◆ Data records:
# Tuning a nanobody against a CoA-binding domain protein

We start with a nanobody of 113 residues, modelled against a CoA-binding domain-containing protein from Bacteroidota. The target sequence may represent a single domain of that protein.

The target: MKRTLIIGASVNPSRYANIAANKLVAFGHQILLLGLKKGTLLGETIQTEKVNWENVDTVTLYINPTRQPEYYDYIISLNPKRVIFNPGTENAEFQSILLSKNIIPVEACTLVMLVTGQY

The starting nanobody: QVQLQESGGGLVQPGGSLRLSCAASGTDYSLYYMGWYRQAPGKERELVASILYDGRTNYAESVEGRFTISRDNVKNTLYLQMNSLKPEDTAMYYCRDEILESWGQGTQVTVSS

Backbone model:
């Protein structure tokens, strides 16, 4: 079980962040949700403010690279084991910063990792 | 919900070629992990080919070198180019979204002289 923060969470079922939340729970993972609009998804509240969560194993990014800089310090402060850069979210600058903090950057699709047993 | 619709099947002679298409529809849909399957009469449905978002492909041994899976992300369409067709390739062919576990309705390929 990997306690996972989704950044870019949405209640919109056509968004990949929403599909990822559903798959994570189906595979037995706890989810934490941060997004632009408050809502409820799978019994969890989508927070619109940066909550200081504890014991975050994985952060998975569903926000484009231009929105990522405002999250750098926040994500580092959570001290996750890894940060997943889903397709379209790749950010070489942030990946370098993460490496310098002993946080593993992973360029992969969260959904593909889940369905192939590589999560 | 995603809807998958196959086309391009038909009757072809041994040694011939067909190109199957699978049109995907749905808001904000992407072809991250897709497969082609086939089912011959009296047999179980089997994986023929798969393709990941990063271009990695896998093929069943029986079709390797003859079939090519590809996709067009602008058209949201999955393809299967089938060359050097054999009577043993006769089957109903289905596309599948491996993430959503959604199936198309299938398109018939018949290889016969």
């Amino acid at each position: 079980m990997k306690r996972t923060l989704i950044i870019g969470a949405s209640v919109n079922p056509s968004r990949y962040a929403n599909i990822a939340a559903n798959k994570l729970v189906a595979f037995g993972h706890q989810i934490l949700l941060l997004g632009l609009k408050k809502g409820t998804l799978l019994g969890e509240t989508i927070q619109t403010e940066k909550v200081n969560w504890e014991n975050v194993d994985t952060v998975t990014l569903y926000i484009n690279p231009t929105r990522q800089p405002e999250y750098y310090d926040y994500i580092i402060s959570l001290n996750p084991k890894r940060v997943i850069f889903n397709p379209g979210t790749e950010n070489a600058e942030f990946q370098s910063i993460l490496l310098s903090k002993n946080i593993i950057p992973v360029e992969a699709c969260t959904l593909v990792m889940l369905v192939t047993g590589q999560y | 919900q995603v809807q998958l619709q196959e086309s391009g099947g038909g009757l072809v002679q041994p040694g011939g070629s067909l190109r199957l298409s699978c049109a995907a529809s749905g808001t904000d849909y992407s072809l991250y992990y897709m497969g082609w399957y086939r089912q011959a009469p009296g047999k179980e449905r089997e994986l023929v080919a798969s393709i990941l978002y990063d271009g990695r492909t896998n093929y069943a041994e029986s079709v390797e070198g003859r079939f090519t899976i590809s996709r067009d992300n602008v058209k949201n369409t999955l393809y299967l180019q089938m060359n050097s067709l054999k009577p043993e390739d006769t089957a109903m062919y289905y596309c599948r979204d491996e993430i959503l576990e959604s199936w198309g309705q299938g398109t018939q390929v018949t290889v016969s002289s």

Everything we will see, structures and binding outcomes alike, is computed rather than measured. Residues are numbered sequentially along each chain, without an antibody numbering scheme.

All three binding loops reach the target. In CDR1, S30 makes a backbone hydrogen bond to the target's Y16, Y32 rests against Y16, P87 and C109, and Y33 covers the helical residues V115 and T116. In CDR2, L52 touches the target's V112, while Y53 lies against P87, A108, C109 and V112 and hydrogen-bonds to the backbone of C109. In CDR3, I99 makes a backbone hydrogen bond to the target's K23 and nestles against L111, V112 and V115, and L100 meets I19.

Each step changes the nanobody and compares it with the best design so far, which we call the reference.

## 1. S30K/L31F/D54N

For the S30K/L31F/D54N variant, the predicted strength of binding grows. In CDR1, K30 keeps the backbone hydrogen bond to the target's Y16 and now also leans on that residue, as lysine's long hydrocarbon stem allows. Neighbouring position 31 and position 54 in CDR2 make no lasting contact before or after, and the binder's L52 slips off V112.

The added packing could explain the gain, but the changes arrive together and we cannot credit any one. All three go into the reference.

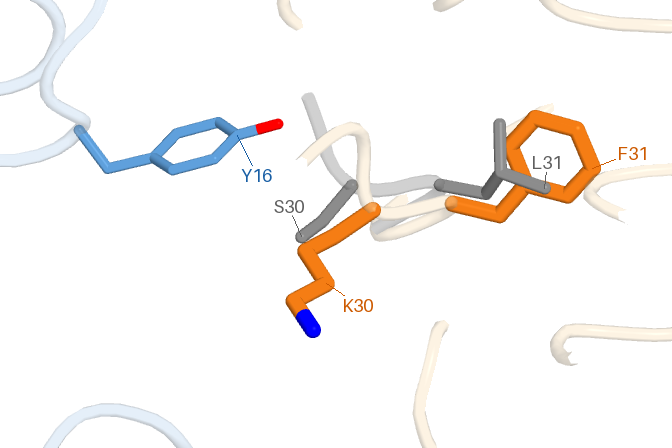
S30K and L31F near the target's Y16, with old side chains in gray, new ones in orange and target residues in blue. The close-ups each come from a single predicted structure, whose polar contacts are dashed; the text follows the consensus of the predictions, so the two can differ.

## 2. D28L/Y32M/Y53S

◆ What you will do: In the records above, find each line with the word "that" and copy it out.

◆ Answer for this exercise:
We start with a nanobody of 113 residues, modelled against a CoA-binding domain-containing protein from Bacteroidota. The target sequence may represent a single domain of that protein.
For the S30K/L31F/D54N variant, the predicted strength of binding grows. In CDR1, K30 keeps the backbone hydrogen bond to the target's Y16 and now also leans on that residue, as lysine's long hydrocarbon stem allows. Neighbouring position 31 and position 54 in CDR2 make no lasting contact before or after, and the binder's L52 slips off V112.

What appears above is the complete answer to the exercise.